▶ Data
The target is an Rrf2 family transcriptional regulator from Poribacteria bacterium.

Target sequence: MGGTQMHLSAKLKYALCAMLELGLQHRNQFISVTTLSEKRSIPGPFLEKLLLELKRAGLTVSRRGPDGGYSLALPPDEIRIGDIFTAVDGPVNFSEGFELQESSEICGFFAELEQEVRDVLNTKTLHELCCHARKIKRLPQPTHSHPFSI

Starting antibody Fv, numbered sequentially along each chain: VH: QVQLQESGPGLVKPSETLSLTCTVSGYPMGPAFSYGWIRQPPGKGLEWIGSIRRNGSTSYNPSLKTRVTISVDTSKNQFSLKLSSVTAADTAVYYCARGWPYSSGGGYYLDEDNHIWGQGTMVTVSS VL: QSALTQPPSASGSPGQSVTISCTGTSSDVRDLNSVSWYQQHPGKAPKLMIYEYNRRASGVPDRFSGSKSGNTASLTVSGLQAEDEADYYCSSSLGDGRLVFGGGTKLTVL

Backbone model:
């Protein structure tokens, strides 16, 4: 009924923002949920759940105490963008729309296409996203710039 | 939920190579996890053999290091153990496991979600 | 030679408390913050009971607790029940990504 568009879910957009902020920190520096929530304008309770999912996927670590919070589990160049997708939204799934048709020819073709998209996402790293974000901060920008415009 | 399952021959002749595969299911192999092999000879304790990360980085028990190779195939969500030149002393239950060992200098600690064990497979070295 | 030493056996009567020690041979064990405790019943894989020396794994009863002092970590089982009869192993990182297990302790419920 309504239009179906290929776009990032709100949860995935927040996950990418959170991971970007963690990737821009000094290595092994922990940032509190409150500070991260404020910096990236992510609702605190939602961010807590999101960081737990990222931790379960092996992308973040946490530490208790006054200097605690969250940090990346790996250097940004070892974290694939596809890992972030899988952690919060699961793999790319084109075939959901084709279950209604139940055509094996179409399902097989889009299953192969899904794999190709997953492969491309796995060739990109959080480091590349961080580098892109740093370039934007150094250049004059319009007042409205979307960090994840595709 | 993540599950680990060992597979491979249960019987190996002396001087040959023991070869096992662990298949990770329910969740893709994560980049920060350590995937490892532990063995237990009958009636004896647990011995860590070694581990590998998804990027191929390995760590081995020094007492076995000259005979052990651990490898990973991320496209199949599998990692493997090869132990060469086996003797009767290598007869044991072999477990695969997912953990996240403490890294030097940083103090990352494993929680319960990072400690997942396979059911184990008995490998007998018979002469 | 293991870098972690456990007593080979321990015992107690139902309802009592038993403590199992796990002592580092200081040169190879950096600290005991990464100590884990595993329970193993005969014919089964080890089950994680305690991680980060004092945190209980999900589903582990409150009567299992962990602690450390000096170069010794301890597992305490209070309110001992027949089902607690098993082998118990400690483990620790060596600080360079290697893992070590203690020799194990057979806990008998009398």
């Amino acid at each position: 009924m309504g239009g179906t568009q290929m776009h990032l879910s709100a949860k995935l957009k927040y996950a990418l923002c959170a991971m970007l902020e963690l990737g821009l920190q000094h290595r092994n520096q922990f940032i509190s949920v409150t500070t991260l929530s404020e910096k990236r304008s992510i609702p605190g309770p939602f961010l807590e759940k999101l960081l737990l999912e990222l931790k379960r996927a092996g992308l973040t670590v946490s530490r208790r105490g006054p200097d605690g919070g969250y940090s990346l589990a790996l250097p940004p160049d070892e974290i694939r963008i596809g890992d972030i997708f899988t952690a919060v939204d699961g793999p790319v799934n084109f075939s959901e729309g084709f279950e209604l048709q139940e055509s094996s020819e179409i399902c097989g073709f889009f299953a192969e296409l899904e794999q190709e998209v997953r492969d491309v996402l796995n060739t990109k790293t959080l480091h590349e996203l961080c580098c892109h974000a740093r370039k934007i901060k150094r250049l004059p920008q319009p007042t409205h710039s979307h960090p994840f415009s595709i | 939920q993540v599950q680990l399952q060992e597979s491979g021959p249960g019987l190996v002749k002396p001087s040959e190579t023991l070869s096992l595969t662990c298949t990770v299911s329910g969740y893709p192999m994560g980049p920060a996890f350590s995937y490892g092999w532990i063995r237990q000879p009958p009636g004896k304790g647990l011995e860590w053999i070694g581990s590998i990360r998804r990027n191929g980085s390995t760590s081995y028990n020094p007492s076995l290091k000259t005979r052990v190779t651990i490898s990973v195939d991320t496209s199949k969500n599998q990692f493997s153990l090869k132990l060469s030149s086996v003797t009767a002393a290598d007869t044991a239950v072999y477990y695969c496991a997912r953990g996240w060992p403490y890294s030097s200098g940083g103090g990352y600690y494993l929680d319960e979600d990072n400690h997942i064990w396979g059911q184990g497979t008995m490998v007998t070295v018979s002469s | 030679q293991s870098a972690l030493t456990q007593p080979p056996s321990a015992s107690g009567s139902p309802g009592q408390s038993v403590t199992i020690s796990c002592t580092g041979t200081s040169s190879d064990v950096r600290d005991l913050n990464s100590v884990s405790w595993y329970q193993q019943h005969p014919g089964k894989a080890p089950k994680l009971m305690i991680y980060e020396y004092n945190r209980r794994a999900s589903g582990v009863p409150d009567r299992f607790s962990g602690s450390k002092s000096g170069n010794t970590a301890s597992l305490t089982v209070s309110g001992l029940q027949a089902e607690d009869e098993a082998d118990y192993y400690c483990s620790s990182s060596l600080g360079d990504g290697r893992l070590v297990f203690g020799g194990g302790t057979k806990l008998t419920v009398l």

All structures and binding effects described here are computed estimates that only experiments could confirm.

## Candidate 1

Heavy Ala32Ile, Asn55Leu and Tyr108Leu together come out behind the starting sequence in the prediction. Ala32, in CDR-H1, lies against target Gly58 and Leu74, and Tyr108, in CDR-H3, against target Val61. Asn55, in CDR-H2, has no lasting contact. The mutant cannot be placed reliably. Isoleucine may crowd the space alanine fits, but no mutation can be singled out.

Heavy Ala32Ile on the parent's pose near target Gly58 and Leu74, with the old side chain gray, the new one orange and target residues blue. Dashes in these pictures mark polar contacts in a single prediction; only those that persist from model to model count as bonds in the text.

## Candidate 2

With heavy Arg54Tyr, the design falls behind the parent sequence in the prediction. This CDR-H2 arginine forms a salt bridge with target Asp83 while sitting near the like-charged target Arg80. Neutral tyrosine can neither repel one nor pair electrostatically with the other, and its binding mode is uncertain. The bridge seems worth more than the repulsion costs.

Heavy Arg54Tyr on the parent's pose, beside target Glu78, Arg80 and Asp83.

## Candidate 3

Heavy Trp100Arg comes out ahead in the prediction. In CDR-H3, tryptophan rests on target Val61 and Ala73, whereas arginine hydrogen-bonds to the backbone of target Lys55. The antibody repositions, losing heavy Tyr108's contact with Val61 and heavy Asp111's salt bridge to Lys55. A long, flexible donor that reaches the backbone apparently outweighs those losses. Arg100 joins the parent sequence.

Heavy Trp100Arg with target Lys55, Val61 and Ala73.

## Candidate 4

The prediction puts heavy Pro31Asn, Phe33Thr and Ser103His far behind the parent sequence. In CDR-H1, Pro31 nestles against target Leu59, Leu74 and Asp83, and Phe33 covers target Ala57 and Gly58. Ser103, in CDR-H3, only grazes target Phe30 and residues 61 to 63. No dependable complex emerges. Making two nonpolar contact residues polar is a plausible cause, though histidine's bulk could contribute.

▶ Work required
Given the records above, return exactly the lines starting at the line containing "With heavy Arg54Tyr, the" and ending at the line containing "## Candidate 4", including both.

▶ Exercise response
With heavy Arg54Tyr, the design falls behind the parent sequence in the prediction. This CDR-H2 arginine forms a salt bridge with target Asp83 while sitting near the like-charged target Arg80. Neutral tyrosine can neither repel one nor pair electrostatically with the other, and its binding mode is uncertain. The bridge seems worth more than the repulsion costs.

Heavy Arg54Tyr on the parent's pose, beside target Glu78, Arg80 and Asp83.

## Candidate 3

Heavy Trp100Arg comes out ahead in the prediction. In CDR-H3, tryptophan rests on target Val61 and Ala73, whereas arginine hydrogen-bonds to the backbone of target Lys55. The antibody repositions, losing heavy Tyr108's contact with Val61 and heavy Asp111's salt bridge to Lys55. A long, flexible donor that reaches the backbone apparently outweighs those losses. Arg100 joins the parent sequence.

Heavy Trp100Arg with target Lys55, Val61 and Ala73.

## Candidate 4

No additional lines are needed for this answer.